Pressed on how he could support a balanced-budget amendment to the Constitution as well as tax cuts, Balderson suggested that “it’s going to take more than just tax cuts to bring this country out of debt” — which O’Connor suggested meant the Republican would threaten the safety net.

Republicans said they were not picky about Balderson from issue to issue. Nancy Flood, 71, said after the Thursday forum that she backed Balderson largely because the president needed reinforcements.

“The Democrats need to accept that President Trump won, and they need to back him,” Flood said. “My concern is that if they got in, they’d keep Obamacare and get rid of ICE,” she said, referring to the federal immigration agency.

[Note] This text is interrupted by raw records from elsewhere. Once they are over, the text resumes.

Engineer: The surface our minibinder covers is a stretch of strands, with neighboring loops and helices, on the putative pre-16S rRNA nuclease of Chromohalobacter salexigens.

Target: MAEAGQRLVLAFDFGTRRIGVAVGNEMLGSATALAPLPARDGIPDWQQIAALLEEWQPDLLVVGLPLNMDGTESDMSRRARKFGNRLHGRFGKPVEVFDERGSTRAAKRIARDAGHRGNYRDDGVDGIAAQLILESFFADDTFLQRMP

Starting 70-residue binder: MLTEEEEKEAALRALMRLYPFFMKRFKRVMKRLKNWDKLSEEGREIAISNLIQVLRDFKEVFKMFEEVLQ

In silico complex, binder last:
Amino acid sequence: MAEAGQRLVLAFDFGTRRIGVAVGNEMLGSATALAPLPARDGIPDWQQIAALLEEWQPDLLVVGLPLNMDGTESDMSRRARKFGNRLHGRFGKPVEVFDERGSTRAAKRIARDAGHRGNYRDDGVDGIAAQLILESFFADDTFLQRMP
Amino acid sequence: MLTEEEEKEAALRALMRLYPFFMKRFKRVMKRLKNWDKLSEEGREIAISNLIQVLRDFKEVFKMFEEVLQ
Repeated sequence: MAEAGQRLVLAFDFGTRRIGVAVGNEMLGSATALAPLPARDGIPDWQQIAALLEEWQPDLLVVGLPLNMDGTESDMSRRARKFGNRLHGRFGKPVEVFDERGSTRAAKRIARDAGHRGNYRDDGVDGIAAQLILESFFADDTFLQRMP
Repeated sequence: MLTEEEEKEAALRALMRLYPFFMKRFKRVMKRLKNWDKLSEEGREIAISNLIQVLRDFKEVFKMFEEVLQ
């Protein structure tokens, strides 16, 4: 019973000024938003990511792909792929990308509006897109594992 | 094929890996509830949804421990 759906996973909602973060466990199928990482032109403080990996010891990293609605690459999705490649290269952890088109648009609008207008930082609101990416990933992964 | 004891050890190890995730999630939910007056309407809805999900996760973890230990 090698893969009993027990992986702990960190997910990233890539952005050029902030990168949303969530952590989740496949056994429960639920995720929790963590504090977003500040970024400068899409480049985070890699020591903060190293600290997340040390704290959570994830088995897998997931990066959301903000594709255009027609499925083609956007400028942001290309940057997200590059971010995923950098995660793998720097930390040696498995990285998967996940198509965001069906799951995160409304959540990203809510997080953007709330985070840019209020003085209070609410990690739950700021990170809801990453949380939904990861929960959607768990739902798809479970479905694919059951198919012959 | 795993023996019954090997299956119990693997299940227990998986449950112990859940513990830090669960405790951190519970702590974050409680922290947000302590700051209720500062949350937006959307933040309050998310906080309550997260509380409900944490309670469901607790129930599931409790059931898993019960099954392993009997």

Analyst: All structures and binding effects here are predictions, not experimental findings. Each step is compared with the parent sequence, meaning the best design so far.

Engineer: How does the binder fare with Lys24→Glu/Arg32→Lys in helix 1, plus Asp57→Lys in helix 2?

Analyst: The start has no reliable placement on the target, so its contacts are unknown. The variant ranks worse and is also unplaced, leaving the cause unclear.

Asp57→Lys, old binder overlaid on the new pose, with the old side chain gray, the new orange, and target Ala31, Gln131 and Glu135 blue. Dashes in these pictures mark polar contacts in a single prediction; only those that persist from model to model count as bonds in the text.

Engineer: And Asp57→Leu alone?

O’Connor, whose stump speeches make no mention of Trump, was focused on motivating “Kasich Democrats” to send a moderate to Washington. Thousands of Democratic voters in the district, he said, had voted in the 2016 Republican primary to help Kasich beat Trump.

In over 30 minutes of door-knocking Thursday in Columbus’s suburbs, O’Connor found two Republicans who said they were open to backing a Democrat because of gun policy; Balderson had an NRA “A” rating, while O’Connor wants to ban assault weapons.

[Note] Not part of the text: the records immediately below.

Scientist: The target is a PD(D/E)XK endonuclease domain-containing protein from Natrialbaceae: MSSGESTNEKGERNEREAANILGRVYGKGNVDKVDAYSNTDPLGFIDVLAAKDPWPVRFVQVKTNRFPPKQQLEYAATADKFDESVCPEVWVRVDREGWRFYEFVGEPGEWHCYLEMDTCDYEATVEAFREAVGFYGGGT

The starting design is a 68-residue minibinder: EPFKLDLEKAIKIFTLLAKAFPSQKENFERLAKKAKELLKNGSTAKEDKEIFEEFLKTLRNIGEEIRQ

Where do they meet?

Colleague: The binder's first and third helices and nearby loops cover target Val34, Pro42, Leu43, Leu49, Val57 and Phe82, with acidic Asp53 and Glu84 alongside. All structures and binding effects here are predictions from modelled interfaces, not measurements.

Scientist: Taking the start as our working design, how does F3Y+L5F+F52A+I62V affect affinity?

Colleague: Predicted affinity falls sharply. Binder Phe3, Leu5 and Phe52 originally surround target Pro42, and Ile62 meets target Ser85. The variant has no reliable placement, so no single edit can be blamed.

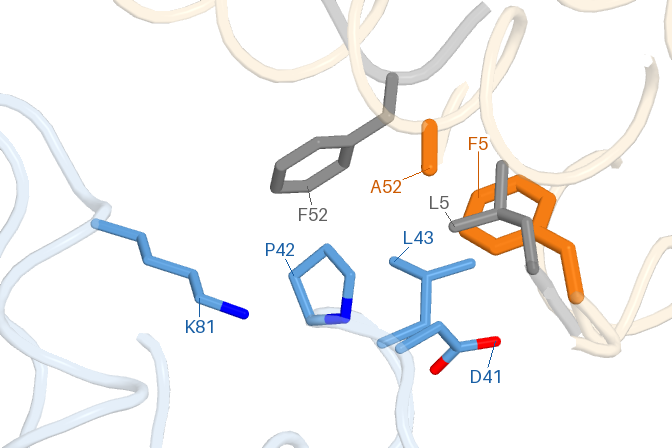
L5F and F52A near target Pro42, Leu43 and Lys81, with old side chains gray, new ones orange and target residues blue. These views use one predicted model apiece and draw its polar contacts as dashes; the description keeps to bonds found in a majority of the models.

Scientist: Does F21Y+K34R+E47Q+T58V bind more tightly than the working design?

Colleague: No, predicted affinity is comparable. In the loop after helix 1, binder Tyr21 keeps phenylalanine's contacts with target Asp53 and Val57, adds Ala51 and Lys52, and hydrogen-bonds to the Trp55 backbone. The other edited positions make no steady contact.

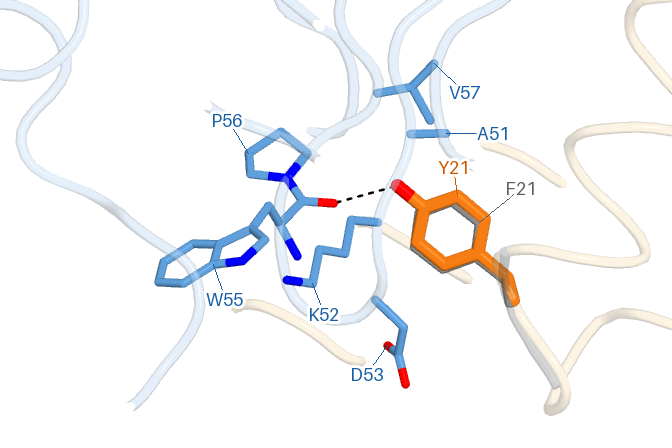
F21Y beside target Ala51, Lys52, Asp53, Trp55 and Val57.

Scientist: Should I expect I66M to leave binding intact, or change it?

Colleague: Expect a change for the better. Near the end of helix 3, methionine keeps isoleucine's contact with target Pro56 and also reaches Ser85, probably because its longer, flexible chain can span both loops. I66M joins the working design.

At the same time, O’Connor has had little trouble organizing die-hard Democrats. For most of his final term, a local chapter of Indivisible had protested Tiberi at his office, demanding a town hall meeting on health care that never came. Dozens of those activists have signed up for O’Connor’s campaign. John Russell, a candidate who ran to O’Connor’s left in the May primary, has transitioned his campaign into a group of “70 to 75” canvassers who were going door to door for the nominee.

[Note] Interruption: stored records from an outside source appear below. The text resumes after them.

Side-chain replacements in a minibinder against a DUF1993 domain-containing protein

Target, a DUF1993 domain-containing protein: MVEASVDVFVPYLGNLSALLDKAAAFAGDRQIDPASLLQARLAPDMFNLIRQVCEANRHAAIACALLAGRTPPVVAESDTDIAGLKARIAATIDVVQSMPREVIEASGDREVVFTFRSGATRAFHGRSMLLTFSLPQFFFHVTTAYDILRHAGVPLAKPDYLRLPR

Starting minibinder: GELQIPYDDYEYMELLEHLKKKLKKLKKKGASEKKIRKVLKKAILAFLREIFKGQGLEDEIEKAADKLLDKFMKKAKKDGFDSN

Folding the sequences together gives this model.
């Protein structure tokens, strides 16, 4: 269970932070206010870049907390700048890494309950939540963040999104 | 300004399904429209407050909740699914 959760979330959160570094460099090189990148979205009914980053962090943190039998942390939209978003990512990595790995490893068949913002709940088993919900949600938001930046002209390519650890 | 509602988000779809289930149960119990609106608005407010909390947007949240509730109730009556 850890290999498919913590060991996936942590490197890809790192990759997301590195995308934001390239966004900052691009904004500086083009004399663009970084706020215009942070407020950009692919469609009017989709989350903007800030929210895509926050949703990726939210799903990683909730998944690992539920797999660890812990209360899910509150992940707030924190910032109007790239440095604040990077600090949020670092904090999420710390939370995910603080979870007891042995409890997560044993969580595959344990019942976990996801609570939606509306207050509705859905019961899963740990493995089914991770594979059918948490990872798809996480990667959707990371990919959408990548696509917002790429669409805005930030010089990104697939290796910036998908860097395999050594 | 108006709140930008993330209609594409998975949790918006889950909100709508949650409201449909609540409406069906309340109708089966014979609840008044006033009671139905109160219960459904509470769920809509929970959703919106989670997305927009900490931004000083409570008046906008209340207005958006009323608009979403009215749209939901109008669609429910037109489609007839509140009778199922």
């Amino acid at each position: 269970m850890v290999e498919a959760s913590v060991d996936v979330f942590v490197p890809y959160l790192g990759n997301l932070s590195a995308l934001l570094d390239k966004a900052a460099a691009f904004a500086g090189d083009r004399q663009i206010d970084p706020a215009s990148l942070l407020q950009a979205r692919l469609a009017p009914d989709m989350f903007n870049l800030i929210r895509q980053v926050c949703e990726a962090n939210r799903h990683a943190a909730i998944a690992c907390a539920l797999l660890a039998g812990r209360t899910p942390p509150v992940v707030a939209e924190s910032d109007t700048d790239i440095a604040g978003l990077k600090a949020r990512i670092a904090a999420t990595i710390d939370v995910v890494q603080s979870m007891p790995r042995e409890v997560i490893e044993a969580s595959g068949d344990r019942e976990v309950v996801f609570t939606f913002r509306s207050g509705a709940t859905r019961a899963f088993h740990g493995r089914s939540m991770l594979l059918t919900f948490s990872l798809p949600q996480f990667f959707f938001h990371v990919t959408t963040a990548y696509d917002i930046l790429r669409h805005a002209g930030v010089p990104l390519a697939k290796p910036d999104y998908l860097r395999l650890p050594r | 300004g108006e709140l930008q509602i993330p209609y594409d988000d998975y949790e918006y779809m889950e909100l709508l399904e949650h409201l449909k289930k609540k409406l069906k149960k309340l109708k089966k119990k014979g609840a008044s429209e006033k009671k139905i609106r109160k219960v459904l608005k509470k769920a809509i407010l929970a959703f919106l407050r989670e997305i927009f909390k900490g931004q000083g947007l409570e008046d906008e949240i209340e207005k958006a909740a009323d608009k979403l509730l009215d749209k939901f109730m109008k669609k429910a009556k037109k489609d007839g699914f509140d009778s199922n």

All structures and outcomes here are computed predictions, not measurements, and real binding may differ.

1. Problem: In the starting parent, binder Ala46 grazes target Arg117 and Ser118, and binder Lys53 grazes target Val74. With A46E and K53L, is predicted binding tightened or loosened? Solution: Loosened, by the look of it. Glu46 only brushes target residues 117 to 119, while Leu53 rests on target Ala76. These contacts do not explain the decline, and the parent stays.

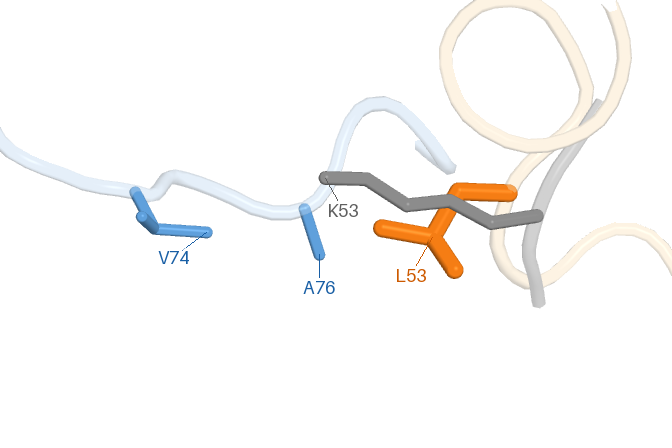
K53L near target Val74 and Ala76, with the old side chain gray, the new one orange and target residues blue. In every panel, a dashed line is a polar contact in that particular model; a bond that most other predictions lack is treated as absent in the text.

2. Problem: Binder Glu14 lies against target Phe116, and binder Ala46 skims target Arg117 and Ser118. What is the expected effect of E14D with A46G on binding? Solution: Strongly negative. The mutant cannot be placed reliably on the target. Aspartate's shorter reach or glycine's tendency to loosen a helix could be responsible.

“We disagreed over the scale of some issues, but there’s a pretty stark choice between Danny and Troy,” Russell said.

At a house party near Zanesville, O’Connor occasionally got an earful on the way he was running his race. Jim Crannell, a retired teacher and Democratic Party organizer, said that the candidate was “too timid” on health care, too much like the Democrats who had lost in 2016.

“Go to single-payer!” said Crannell, 70, leaning on his cane. “You broke my heart when you said you want to support the Affordable Care Act. That was one of the worst programs ever!”

O’Connor agreed to disagree, saying he needed a serious cost estimate for a “Medicare for All” program, then moving to the next room of the house party.

Crannell shook his head. But O’Connor would be getting his vote.

“Trump’s a psychopath,” he said. “We have to stop him.”